Il y a souvent plus d’angoisse à attendre un plaisir qu’à subir une peine.

Son lien avec la Belgique

Colette a des liens étroits avec la Belgique grâce à sa famille : son grand-père a combattu à Waterloo, sa mère, Sidonie Landoy, y a vécu de nombreuses années à Bruxelles, et elle-même a séjourné à Saint-Josse-ten-Noode. Colette a souvent évoqué la Belgique dans ses Lettres à Missy et s’est montrée séduite par Liège et Bruxelles lors de ses visites, notamment pour des spectacles comme La Chair en 1910.

En 1922, Colette rencontre Georges Simenon, lui donnant des conseils précieux qui influenceront sa carrière. En 1944, elle est élue à l'Académie royale de langue et de littérature françaises de Belgique, un honneur accepté malgré quelques critiques. Colette entretenait une amitié avec la reine Élisabeth de Belgique, rencontrée en 1931, et la reine a assisté à son hommage au Palais des Beaux-Arts de Bruxelles en 1954. Cette amitié était marquée par des visites, des lettres et des échanges de présents.

Où repose-t-elle ?

Colette est enterrée dans le cimetière parisien du Père-Lachaise, aux côtés de sa fille.
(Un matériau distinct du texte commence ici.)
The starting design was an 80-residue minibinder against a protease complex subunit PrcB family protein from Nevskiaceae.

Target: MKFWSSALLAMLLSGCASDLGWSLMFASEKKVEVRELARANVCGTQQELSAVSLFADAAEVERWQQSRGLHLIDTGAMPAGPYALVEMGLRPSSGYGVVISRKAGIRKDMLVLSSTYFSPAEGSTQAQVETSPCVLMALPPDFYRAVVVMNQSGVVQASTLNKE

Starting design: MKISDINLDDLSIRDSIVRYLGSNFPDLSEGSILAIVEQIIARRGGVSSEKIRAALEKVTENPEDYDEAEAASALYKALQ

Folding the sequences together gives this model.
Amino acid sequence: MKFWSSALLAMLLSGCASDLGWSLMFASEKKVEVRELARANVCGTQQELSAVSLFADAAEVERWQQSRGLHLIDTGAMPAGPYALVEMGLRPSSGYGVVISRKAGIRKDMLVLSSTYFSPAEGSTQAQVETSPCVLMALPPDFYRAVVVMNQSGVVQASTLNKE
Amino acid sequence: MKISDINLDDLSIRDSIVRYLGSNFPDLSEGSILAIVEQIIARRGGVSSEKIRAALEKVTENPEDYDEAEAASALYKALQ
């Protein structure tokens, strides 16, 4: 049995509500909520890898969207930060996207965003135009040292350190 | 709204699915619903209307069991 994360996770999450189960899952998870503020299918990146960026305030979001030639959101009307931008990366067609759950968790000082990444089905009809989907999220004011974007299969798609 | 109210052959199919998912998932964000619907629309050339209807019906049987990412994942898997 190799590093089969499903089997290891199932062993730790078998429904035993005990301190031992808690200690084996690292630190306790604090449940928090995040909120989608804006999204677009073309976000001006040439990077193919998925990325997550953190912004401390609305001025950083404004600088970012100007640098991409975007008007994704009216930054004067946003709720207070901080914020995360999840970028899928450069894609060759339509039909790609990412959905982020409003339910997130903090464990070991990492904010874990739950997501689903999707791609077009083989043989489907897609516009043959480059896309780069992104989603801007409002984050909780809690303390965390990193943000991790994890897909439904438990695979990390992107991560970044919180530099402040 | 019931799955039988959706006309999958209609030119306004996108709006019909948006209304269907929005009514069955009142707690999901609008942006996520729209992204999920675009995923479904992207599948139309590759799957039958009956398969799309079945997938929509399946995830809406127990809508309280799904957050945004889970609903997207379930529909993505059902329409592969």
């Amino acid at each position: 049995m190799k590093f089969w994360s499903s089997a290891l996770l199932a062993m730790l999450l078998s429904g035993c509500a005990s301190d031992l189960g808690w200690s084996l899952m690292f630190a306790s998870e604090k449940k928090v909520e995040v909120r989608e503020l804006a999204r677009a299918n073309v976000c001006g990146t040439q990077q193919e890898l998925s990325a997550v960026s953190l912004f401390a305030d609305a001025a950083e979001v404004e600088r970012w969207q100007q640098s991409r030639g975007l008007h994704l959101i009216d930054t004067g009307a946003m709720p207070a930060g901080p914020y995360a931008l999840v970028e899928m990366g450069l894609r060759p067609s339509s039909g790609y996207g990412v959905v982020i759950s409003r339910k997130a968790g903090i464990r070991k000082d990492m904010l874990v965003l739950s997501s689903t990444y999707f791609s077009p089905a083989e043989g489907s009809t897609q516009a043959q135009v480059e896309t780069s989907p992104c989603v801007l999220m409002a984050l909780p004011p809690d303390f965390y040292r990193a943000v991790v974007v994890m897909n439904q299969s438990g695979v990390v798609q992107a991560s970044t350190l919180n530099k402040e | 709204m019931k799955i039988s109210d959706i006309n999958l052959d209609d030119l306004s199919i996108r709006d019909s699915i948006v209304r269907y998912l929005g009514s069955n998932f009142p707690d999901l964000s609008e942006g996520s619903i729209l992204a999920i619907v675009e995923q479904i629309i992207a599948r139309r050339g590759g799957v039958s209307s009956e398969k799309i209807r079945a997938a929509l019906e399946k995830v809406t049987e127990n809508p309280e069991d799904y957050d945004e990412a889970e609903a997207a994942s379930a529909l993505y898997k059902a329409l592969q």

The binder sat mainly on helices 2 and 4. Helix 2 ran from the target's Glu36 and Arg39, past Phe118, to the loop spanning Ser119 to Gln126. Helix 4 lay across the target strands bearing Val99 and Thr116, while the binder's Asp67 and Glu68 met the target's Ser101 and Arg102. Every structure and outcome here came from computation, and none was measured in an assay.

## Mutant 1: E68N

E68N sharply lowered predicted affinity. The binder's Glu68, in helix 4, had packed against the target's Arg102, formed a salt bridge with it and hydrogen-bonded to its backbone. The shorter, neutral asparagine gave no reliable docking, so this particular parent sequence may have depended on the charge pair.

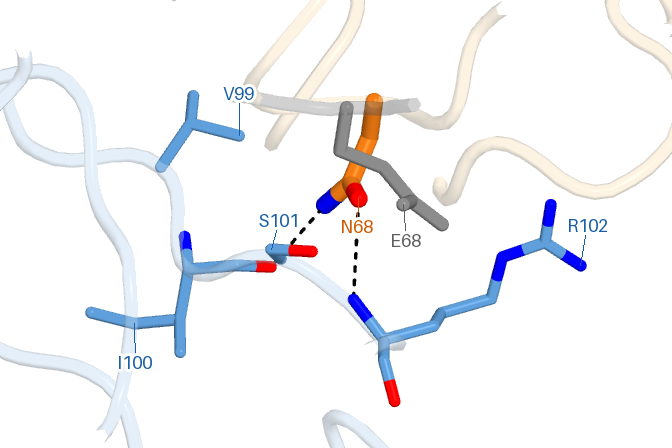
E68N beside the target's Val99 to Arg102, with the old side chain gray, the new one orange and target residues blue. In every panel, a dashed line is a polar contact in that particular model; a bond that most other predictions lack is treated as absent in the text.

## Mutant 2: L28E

Hommages posthumes à Colette

En 1956, la Société des amis de Colette est fondée, et elle publie depuis 1977 les Cahiers Colette, offrant des inédits et des études sur l'autrice. Créé en 2015, le « Prix de la Société des amis de Colette » récompense chaque année un ouvrage original sur l'écrivaine.

Un musée Colette a été établi dans le château près de sa maison natale à Saint-Sauveur-en-Puisaye, récemment acquis et réhabilité pour obtenir le label des Maisons des Illustres. Ce musée est ouvert au public depuis mai 2016. Colette est également honorée sur une pièce de 10 € en argent de la Monnaie de Paris et par des établissements éducatifs à son nom à divers endroits, dont Besançon, où une statue géante en son honneur a été inaugurée le 8 mars 2023.